[Opening Record set section]

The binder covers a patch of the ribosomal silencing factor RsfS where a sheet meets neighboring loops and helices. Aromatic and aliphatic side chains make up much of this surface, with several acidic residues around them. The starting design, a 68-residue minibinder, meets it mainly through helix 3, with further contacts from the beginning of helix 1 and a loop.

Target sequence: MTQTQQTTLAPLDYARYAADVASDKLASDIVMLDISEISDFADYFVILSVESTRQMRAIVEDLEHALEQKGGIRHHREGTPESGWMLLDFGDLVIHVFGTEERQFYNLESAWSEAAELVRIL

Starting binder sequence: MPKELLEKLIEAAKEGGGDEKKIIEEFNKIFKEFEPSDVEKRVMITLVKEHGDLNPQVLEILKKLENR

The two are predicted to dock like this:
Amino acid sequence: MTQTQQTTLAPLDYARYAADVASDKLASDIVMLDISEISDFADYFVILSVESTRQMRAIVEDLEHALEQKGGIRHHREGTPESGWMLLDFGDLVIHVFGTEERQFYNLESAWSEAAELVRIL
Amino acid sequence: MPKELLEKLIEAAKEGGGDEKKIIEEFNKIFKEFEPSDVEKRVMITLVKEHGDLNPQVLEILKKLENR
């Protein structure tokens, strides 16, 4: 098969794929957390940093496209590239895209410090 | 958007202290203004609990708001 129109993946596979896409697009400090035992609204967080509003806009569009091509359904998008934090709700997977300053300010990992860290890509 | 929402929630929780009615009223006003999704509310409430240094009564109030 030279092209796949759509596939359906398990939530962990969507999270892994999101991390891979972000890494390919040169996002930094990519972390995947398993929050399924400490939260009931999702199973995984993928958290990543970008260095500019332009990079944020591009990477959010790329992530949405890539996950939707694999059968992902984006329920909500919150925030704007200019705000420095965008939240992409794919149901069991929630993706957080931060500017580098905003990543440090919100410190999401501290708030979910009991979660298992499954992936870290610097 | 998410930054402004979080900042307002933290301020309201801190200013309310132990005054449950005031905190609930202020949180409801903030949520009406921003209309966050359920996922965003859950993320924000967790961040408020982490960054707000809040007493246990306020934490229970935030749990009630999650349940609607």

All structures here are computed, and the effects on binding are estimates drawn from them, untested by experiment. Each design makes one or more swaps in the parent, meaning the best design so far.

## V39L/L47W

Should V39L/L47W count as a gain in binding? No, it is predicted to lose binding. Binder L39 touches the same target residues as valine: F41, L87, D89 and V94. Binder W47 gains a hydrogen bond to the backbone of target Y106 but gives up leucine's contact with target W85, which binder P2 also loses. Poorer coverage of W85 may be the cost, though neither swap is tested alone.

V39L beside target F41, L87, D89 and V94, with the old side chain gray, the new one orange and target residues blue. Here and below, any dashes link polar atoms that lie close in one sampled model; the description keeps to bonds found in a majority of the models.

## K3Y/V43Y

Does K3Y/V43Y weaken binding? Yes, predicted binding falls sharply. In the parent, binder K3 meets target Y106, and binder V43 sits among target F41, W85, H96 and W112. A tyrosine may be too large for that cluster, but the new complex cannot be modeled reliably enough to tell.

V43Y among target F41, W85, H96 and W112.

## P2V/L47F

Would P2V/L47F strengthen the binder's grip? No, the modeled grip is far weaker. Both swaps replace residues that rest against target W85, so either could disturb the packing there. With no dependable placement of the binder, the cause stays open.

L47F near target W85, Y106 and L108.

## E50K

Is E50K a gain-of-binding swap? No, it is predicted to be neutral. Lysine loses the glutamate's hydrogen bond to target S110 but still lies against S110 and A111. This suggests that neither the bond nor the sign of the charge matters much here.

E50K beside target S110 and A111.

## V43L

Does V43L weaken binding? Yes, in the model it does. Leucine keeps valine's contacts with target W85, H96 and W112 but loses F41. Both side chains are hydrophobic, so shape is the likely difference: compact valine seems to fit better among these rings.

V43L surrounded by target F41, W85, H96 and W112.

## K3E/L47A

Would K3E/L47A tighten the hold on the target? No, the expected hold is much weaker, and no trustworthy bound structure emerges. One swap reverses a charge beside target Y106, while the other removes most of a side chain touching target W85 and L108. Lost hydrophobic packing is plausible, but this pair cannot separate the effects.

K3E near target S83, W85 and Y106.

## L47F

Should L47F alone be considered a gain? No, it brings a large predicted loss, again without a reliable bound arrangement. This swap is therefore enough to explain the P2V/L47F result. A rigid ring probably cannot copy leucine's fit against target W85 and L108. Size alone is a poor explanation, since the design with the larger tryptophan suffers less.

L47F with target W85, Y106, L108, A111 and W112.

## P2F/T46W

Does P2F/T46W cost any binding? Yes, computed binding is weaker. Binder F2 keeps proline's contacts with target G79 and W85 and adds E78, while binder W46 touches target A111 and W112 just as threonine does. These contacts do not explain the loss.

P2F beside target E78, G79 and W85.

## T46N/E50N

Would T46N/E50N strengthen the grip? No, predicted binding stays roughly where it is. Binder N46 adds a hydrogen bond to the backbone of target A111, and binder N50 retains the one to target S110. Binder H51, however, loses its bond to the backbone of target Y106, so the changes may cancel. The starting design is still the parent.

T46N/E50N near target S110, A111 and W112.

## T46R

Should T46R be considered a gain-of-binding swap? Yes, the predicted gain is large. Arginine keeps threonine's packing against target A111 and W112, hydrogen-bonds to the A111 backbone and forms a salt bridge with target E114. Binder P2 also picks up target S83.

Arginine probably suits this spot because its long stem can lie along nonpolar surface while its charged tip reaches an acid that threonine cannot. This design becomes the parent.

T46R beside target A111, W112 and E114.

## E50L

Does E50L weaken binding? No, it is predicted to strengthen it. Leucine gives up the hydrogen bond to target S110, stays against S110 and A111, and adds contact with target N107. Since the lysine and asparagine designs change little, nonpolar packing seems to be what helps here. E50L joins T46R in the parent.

[Closing Record set section]

### [The task]
The full set of entries above should be given again exactly.

### [Output for this exercise]
The binder covers a patch of the ribosomal silencing factor RsfS where a sheet meets neighboring loops and helices. Aromatic and aliphatic side chains make up much of this surface, with several acidic residues around them. The starting design, a 68-residue minibinder, meets it mainly through helix 3, with further contacts from the beginning of helix 1 and a loop.

Target sequence: MTQTQQTTLAPLDYARYAADVASDKLASDIVMLDISEISDFADYFVILSVESTRQMRAIVEDLEHALEQKGGIRHHREGTPESGWMLLDFGDLVIHVFGTEERQFYNLESAWSEAAELVRIL

Starting binder sequence: MPKELLEKLIEAAKEGGGDEKKIIEEFNKIFKEFEPSDVEKRVMITLVKEHGDLNPQVLEILKKLENR

The two are predicted to dock like this:
Amino acid sequence: MTQTQQTTLAPLDYARYAADVASDKLASDIVMLDISEISDFADYFVILSVESTRQMRAIVEDLEHALEQKGGIRHHREGTPESGWMLLDFGDLVIHVFGTEERQFYNLESAWSEAAELVRIL
Amino acid sequence: MPKELLEKLIEAAKEGGGDEKKIIEEFNKIFKEFEPSDVEKRVMITLVKEHGDLNPQVLEILKKLENR
């Protein structure tokens, strides 16, 4: 098969794929957390940093496209590239895209410090 | 958007202290203004609990708001 129109993946596979896409697009400090035992609204967080509003806009569009091509359904998008934090709700997977300053300010990992860290890509 | 929402929630929780009615009223006003999704509310409430240094009564109030 030279092209796949759509596939359906398990939530962990969507999270892994999101991390891979972000890494390919040169996002930094990519972390995947398993929050399924400490939260009931999702199973995984993928958290990543970008260095500019332009990079944020591009990477959010790329992530949405890539996950939707694999059968992902984006329920909500919150925030704007200019705000420095965008939240992409794919149901069991929630993706957080931060500017580098905003990543440090919100410190999401501290708030979910009991979660298992499954992936870290610097 | 998410930054402004979080900042307002933290301020309201801190200013309310132990005054449950005031905190609930202020949180409801903030949520009406921003209309966050359920996922965003859950993320924000967790961040408020982490960054707000809040007493246990306020934490229970935030749990009630999650349940609607």

All structures here are computed, and the effects on binding are estimates drawn from them, untested by experiment. Each design makes one or more swaps in the parent, meaning the best design so far.

## V39L/L47W

Should V39L/L47W count as a gain in binding? No, it is predicted to lose binding. Binder L39 touches the same target residues as valine: F41, L87, D89 and V94. Binder W47 gains a hydrogen bond to the backbone of target Y106 but gives up leucine's contact with target W85, which binder P2 also loses. Poorer coverage of W85 may be the cost, though neither swap is tested alone.

V39L beside target F41, L87, D89 and V94, with the old side chain gray, the new one orange and target residues blue. Here and below, any dashes link polar atoms that lie close in one sampled model; the description keeps to bonds found in a majority of the models.

## K3Y/V43Y

Does K3Y/V43Y weaken binding? Yes, predicted binding falls sharply. In the parent, binder K3 meets target Y106, and binder V43 sits among target F41, W85, H96 and W112. A tyrosine may be too large for that cluster, but the new complex cannot be modeled reliably enough to tell.

V43Y among target F41, W85, H96 and W112.

## P2V/L47F

Would P2V/L47F strengthen the binder's grip? No, the modeled grip is far weaker. Both swaps replace residues that rest against target W85, so either could disturb the packing there. With no dependable placement of the binder, the cause stays open.

L47F near target W85, Y106 and L108.

## E50K

Is E50K a gain-of-binding swap? No, it is predicted to be neutral. Lysine loses the glutamate's hydrogen bond to target S110 but still lies against S110 and A111. This suggests that neither the bond nor the sign of the charge matters much here.

E50K beside target S110 and A111.

## V43L

Does V43L weaken binding? Yes, in the model it does. Leucine keeps valine's contacts with target W85, H96 and W112 but loses F41. Both side chains are hydrophobic, so shape is the likely difference: compact valine seems to fit better among these rings.

V43L surrounded by target F41, W85, H96 and W112.

## K3E/L47A

Would K3E/L47A tighten the hold on the target? No, the expected hold is much weaker, and no trustworthy bound structure emerges. One swap reverses a charge beside target Y106, while the other removes most of a side chain touching target W85 and L108. Lost hydrophobic packing is plausible, but this pair cannot separate the effects.

K3E near target S83, W85 and Y106.

## L47F

Should L47F alone be considered a gain? No, it brings a large predicted loss, again without a reliable bound arrangement. This swap is therefore enough to explain the P2V/L47F result. A rigid ring probably cannot copy leucine's fit against target W85 and L108. Size alone is a poor explanation, since the design with the larger tryptophan suffers less.

L47F with target W85, Y106, L108, A111 and W112.

## P2F/T46W

Does P2F/T46W cost any binding? Yes, computed binding is weaker. Binder F2 keeps proline's contacts with target G79 and W85 and adds E78, while binder W46 touches target A111 and W112 just as threonine does. These contacts do not explain the loss.

P2F beside target E78, G79 and W85.

## T46N/E50N

Would T46N/E50N strengthen the grip? No, predicted binding stays roughly where it is. Binder N46 adds a hydrogen bond to the backbone of target A111, and binder N50 retains the one to target S110. Binder H51, however, loses its bond to the backbone of target Y106, so the changes may cancel. The starting design is still the parent.

T46N/E50N near target S110, A111 and W112.

## T46R

Should T46R be considered a gain-of-binding swap? Yes, the predicted gain is large. Arginine keeps threonine's packing against target A111 and W112, hydrogen-bonds to the A111 backbone and forms a salt bridge with target E114. Binder P2 also picks up target S83.

Arginine probably suits this spot because its long stem can lie along nonpolar surface while its charged tip reaches an acid that threonine cannot. This design becomes the parent.

T46R beside target A111, W112 and E114.

## E50L

Does E50L weaken binding? No, it is predicted to strengthen it. Leucine gives up the hydrogen bond to target S110, stays against S110 and A111, and adds contact with target N107. Since the lysine and asparagine designs change little, nonpolar packing seems to be what helps here. E50L joins T46R in the parent.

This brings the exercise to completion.